W październiku pisaliśmy, że najbardziej cieszy nas chodzenia Jasia. Niestety w listopadzie pojawił się regres i paniczny strach. Przypuszczamy, że było to związane z upadkiem oraz zmianą leków. Zarówno dla nas, jak
i dla niego jest to trudny czas, który mamy nadzieję, że szybko minie. Jasio momentami jest sparaliżowany strachem, zaczyna się trząść, kładzie się, boi się chodzić po schodach, a spacery są możliwe tylko, gdy trzymamy go za rękę. Jazda na rowerze, która była dla niego super frajdą, jest nie możliwa. Spina się i chce natychmiast zsiąść. Mimo tego nie poddajemy się
i zmuszamy go do chodzenia. Lekarz stwierdził, że nie możemy odpuszczać, ponieważ „jeśli beton zastygnie to będziemy musieli kuć”.
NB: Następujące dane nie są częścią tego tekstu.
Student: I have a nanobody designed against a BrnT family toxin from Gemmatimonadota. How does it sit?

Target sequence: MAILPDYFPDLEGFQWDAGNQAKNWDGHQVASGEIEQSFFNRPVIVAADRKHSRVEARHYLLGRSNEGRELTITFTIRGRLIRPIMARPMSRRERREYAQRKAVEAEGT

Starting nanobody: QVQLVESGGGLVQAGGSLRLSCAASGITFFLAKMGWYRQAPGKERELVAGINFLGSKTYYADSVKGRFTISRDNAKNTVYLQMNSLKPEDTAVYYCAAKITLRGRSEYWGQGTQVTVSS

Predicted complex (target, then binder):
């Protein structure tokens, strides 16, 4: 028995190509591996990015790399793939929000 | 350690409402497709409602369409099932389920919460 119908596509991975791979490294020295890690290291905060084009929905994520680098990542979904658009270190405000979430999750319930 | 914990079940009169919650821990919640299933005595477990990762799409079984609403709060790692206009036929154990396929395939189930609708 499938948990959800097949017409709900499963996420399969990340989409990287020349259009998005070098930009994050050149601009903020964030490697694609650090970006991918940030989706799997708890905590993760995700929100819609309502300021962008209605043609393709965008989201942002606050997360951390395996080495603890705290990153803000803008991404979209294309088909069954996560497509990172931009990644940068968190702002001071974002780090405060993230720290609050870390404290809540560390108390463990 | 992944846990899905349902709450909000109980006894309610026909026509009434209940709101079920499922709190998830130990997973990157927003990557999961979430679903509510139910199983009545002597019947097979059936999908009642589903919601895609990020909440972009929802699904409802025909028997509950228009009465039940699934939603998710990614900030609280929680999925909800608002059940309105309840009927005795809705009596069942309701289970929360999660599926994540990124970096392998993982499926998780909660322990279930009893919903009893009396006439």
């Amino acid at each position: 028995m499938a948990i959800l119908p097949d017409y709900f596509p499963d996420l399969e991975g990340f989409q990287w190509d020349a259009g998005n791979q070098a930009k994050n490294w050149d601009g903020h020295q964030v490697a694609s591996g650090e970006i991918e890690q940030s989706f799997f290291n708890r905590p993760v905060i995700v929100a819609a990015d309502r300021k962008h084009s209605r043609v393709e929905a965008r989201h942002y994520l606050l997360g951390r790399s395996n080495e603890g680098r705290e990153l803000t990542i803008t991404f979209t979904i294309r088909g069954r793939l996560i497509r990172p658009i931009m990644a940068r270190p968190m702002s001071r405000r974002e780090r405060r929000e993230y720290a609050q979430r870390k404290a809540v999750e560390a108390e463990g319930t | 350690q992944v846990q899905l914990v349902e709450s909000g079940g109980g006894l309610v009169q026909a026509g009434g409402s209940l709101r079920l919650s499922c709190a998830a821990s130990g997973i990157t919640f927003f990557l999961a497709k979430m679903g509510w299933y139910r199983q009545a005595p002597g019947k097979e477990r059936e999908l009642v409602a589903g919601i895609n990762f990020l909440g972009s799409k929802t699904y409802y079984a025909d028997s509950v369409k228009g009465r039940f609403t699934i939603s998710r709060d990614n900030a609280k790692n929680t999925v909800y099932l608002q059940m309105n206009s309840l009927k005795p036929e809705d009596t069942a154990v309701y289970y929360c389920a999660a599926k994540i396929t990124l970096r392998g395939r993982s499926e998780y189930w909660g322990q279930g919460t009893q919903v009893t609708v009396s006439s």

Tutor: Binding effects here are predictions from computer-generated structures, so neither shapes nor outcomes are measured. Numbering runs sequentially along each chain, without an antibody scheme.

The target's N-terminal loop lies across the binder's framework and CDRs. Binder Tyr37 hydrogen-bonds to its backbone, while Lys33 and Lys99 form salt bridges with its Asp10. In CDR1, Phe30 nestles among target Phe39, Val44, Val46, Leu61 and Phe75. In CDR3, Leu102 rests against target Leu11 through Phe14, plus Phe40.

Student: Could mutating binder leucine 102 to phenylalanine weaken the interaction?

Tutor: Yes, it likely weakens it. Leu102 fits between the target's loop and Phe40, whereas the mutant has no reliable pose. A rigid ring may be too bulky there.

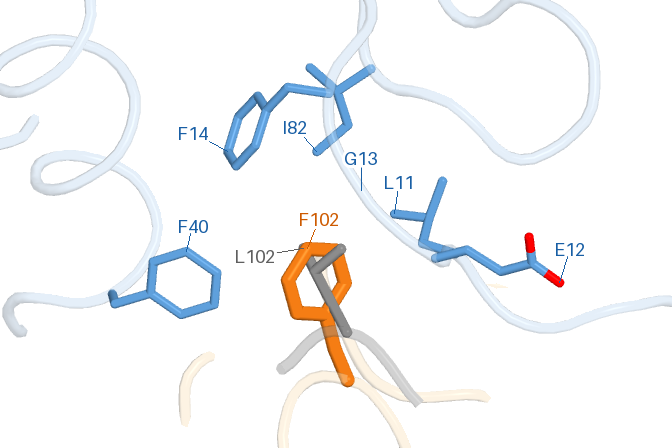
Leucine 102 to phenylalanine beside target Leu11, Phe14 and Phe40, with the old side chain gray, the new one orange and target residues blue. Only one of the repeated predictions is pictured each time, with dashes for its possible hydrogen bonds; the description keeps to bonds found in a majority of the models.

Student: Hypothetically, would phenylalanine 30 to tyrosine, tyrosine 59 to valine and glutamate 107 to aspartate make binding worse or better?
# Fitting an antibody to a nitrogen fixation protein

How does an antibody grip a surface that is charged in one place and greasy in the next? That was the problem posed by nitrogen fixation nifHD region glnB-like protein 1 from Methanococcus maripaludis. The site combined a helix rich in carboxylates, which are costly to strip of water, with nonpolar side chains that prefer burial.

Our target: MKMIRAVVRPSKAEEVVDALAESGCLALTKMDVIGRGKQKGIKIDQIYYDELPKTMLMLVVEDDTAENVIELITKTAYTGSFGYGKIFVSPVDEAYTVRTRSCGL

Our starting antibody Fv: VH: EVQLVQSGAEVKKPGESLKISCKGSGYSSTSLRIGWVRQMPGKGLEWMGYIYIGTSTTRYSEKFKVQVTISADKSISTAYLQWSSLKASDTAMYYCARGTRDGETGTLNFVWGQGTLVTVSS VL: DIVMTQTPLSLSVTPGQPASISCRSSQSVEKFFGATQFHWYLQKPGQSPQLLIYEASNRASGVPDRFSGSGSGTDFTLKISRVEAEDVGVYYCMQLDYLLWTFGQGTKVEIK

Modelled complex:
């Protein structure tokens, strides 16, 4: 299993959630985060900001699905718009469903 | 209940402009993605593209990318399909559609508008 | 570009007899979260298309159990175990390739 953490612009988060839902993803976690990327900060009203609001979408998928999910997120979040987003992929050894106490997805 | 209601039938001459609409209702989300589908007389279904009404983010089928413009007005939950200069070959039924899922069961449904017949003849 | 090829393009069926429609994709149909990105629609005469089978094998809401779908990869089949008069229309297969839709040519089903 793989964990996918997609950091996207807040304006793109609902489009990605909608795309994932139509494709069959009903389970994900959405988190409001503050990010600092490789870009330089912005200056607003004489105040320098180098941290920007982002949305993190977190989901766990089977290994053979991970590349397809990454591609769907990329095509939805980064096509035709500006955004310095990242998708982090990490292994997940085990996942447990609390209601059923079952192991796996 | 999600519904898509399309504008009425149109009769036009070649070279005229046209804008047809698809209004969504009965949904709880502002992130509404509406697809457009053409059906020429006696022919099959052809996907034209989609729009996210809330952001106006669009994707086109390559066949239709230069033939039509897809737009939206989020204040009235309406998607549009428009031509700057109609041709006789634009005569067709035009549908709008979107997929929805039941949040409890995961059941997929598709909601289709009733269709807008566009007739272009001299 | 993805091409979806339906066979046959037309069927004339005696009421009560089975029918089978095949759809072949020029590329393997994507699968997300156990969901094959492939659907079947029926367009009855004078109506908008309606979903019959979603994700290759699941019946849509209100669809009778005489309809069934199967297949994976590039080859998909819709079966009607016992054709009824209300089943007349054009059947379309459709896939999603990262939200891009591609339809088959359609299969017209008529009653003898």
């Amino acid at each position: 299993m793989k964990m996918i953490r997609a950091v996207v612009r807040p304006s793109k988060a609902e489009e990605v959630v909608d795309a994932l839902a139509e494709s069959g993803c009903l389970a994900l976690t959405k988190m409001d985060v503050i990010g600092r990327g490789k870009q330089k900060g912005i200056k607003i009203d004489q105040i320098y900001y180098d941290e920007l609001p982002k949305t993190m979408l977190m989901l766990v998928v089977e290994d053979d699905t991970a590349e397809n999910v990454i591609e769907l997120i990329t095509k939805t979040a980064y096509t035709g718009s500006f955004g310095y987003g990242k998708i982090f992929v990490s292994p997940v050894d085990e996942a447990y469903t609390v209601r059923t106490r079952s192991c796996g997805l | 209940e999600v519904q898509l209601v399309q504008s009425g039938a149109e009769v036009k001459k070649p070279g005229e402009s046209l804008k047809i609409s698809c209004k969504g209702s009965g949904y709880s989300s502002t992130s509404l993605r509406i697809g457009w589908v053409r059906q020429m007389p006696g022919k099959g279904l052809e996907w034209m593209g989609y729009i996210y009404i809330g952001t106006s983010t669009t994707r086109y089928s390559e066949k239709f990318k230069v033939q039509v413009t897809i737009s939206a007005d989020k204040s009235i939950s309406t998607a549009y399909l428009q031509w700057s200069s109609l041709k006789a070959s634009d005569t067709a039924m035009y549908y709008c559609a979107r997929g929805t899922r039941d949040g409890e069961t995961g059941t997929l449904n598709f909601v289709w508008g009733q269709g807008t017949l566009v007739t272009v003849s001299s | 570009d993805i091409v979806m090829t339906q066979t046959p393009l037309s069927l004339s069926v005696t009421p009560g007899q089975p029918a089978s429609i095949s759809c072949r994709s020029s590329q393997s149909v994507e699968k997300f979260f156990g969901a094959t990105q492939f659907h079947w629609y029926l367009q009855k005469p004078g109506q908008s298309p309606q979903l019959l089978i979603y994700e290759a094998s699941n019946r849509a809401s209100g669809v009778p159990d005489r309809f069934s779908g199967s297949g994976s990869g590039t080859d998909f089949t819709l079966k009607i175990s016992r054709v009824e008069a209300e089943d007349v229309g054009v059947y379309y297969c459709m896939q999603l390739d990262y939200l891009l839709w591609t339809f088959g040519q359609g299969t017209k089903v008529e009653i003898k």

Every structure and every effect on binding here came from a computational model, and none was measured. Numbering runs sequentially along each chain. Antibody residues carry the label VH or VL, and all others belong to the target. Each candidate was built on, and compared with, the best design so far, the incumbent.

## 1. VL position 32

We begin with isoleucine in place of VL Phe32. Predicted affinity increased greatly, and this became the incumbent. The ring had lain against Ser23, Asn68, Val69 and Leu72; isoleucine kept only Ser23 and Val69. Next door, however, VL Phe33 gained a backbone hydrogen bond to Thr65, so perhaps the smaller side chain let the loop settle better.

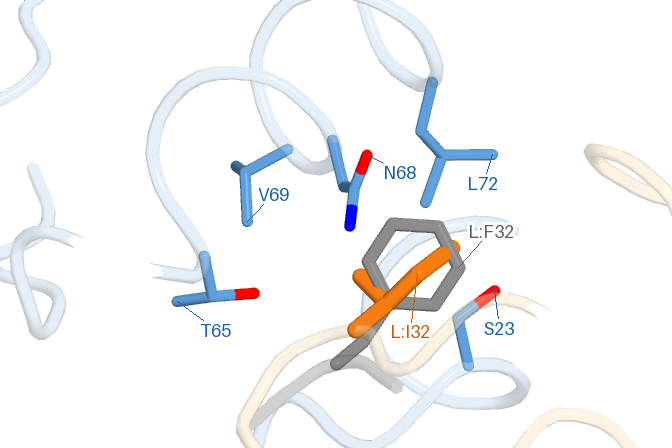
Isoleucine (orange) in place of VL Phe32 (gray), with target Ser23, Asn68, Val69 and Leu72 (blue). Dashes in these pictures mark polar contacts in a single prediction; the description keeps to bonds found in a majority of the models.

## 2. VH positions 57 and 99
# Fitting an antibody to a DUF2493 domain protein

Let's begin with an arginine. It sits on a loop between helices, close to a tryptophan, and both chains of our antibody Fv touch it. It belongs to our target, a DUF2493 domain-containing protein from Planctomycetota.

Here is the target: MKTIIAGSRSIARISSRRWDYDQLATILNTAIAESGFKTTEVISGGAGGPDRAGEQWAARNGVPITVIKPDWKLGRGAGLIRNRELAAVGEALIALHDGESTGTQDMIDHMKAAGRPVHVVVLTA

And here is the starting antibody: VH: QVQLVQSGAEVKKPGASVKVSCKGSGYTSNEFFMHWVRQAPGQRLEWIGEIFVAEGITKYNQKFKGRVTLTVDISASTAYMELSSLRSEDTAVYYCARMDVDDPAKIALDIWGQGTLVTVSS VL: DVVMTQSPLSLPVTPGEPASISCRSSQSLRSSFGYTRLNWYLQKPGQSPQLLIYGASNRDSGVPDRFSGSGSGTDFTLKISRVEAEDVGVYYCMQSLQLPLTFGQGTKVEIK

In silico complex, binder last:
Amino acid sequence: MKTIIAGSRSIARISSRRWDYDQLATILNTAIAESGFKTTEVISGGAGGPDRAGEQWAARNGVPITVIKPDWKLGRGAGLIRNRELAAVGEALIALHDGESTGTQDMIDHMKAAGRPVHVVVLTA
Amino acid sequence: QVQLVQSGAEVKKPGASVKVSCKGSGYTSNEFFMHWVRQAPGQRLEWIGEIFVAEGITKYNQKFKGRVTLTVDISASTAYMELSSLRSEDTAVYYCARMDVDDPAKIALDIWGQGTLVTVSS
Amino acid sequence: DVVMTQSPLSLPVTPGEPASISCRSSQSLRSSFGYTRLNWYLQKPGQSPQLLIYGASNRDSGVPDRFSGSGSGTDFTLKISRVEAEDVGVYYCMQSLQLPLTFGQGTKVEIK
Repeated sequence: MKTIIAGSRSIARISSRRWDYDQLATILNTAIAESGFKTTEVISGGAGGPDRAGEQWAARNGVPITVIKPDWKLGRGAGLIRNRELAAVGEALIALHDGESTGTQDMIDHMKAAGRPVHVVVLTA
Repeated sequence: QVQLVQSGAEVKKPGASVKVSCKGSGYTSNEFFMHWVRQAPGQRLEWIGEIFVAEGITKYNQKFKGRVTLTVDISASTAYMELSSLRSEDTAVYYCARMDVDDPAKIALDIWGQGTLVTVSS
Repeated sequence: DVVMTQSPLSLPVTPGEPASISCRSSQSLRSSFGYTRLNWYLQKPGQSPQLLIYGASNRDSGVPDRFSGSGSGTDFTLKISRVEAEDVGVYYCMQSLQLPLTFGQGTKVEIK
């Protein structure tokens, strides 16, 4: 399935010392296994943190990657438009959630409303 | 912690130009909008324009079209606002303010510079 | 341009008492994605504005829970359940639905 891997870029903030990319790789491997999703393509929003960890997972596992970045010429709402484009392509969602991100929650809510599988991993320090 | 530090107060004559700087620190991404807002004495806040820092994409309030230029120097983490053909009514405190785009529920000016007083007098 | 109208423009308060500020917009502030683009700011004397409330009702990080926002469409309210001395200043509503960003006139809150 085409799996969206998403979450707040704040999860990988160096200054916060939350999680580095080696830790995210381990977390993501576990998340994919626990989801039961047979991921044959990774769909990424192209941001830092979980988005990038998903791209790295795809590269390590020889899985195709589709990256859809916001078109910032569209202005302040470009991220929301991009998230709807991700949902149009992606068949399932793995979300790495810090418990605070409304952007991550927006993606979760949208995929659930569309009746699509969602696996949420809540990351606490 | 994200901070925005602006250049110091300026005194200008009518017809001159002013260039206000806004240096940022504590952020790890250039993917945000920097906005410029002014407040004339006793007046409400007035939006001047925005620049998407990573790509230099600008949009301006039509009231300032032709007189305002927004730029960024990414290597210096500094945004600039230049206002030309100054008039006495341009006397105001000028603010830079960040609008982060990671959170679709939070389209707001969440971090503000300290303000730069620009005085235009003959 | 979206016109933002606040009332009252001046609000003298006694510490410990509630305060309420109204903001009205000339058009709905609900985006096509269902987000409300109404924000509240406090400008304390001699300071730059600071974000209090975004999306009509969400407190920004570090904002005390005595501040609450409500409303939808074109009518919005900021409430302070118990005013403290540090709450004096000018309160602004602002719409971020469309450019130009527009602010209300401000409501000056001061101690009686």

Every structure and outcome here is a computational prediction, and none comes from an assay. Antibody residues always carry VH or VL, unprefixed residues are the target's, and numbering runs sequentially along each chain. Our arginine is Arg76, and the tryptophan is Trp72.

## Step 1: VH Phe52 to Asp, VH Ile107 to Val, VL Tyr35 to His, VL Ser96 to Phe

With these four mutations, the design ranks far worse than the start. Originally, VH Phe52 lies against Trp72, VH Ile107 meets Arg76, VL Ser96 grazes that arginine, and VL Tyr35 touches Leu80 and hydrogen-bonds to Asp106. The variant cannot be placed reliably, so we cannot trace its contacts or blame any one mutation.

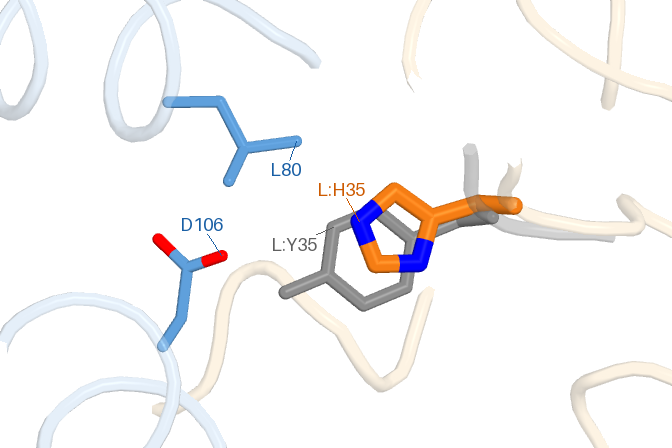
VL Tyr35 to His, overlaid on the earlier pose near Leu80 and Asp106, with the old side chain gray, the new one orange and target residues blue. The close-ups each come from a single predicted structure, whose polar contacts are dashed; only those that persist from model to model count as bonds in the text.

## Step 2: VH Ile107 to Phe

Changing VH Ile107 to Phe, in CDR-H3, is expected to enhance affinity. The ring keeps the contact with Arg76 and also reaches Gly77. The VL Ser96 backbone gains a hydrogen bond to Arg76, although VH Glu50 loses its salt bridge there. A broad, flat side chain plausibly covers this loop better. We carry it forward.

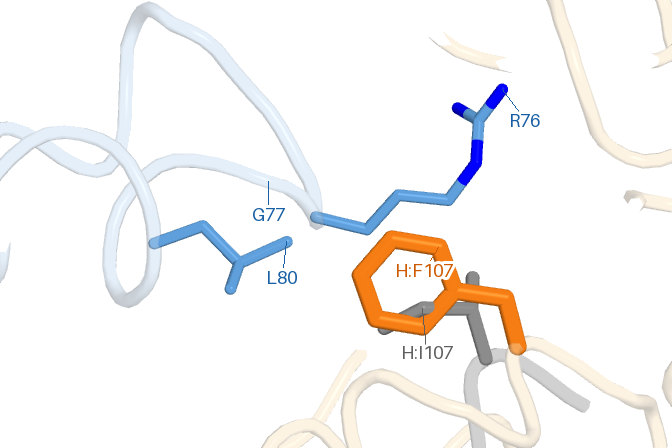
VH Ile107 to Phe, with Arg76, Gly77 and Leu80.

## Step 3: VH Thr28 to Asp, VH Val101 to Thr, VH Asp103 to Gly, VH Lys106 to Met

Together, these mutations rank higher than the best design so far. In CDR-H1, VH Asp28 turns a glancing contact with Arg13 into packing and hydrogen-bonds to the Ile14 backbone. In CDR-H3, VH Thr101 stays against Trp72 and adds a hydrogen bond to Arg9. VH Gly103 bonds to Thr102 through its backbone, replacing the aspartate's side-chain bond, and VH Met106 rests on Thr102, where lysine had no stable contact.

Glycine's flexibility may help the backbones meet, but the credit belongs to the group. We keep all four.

Mimo kłopotów mieliśmy krótki wyjazd nad morze i turnus rehabilitacyjny. Jaś chętnie chodzi do szkoły, ćwiczy w stowarzyszeniu, ma hipoterapię oraz SI. Częste wizyty u neurologa oraz psychiatry i zmiana leków poprawiają powoli sytuację. Mamy ogromną nadzieję, że będzie co raz lepiej.
W marcu byliśmy w szpitalu CZM w Łodzi i udało się lekarzom wykonać ostrzyknięcie ślinianek botuliną. Zabieg okazał się bardzo pomocny i mocne ślinienie Jasia zniknęło. Teraz pojawia się, ale nie jest już tak intensywne. Zabieg trzeba będzie powtarzać co 4-5 miesięcy.
Obecnie dalej diagnozujemy Jaśka pod kątem repliki zegarków genetycznym, czekamy na kolejne wyniki badań oraz kolejną wizytę okulistyczną i stomatologiczną. Przed Jaśkiem także turnus rehabilitacyjny.
Jaśkowe i nasze zmagania z rzeczywistością można śledzić na profilu FB „Wszyscy gramy dla Jasia”.
Serdecznie dziękujemy za przekazany 1% podatku. Środki te są przeznaczone na wizyty lekarskie, na specjalistyczne okulary, soczewki, sprzęt dla słabowidzących, na terapie i na turnusy rehabilitacyjne. To ogromna pomoc i wsparcie w leczeniu i rehabilitacji naszego syna! Wielkie dzięki!!!